David Miele, Assistant Professor in Counseling, Developmental, and Educational Psychology at the Lynch School of Education, who is an affliated faculty with the Psychology Department, has just been named to the first Sesquicentennial Challenge chair. This is an endowed assistant professorship to support junior faculty research and early-career development. Posted 2/26/14.

Sarah Kark won the Graduate Student Suzannah Bliss Tieman Poster Award at the 25th Annual NEURON Conference yesterday for her poster entitled, "Effect of valence on the recapitulation of sensory processing during emotional remembering." Posted 2/24/14.

Kelly Dumais and Caroline Smith, doctoral candidates in Alexa Veenema’s lab, each won a travel award of $2,000 from the Society for Neuroscience to present their work an the biannual FENS Forum of Neuroscience in Milan, Italy.

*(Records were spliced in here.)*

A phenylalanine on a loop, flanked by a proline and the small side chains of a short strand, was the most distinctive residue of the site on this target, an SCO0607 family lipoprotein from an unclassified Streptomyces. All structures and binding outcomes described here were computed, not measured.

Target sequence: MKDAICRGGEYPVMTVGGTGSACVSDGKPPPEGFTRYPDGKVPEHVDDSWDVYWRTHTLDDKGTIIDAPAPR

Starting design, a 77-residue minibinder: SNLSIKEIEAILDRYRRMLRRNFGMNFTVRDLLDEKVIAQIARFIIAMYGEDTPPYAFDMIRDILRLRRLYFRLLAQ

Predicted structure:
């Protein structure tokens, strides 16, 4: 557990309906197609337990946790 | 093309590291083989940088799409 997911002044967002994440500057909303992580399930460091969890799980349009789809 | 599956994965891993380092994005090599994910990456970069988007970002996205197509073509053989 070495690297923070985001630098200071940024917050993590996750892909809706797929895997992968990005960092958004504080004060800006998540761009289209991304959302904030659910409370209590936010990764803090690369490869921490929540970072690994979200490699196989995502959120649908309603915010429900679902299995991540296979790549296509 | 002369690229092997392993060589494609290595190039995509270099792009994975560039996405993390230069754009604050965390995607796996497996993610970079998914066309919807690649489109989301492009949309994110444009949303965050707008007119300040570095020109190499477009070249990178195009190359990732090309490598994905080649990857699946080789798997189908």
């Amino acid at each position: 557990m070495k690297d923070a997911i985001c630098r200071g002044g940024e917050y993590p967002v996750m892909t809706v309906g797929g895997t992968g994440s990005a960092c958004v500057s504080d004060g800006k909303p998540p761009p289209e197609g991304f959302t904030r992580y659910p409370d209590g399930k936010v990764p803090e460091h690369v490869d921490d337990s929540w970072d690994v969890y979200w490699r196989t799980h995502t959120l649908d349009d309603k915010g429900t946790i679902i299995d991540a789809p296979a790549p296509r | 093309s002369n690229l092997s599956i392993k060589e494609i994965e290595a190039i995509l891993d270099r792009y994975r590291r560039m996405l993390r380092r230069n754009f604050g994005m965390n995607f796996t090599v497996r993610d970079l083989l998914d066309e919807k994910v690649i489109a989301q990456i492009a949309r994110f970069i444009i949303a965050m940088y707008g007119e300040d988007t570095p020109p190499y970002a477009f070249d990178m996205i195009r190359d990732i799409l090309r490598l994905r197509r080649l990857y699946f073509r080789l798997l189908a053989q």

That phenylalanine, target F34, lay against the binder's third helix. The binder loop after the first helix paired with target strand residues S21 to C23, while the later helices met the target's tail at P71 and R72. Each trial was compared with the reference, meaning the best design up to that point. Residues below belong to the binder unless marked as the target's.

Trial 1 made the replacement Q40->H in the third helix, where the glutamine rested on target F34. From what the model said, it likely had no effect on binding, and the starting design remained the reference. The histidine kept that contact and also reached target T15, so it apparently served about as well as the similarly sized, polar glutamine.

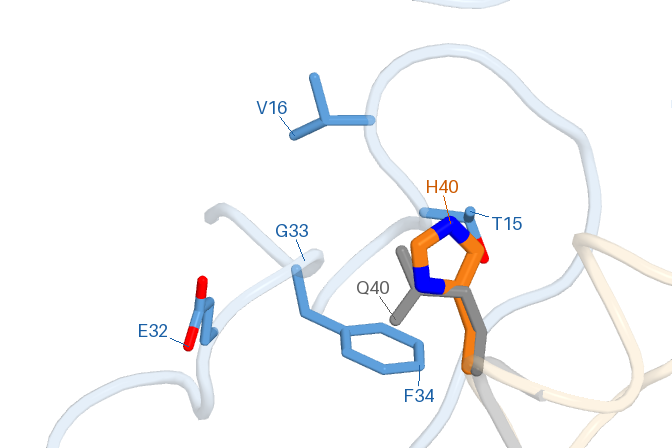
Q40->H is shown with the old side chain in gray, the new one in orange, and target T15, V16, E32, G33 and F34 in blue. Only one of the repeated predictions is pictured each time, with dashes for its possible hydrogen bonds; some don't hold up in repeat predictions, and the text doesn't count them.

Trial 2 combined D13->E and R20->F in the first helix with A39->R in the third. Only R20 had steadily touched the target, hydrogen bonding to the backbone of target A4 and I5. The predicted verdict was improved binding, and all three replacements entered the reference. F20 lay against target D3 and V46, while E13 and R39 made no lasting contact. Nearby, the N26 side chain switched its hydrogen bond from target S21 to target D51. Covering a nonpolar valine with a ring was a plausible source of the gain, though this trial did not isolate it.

Kelly and Caroline are among a total of only fifteen U.S., Canadian, and Mexican graduate students receiving this highly competitive travel award. Posted 2/4/14.

Alexa Veenema has been awarded a three-year NIH Academic Research Enhancement Award (R15): Sex and Age Differences in the Neural Regulation of Social Recognition. Posted 1/13/14.

Josh Rottman, Deb Kelemen, and Liane Young's research on our moral response to suicide featured in The Atlantic. Posted 1/9/14.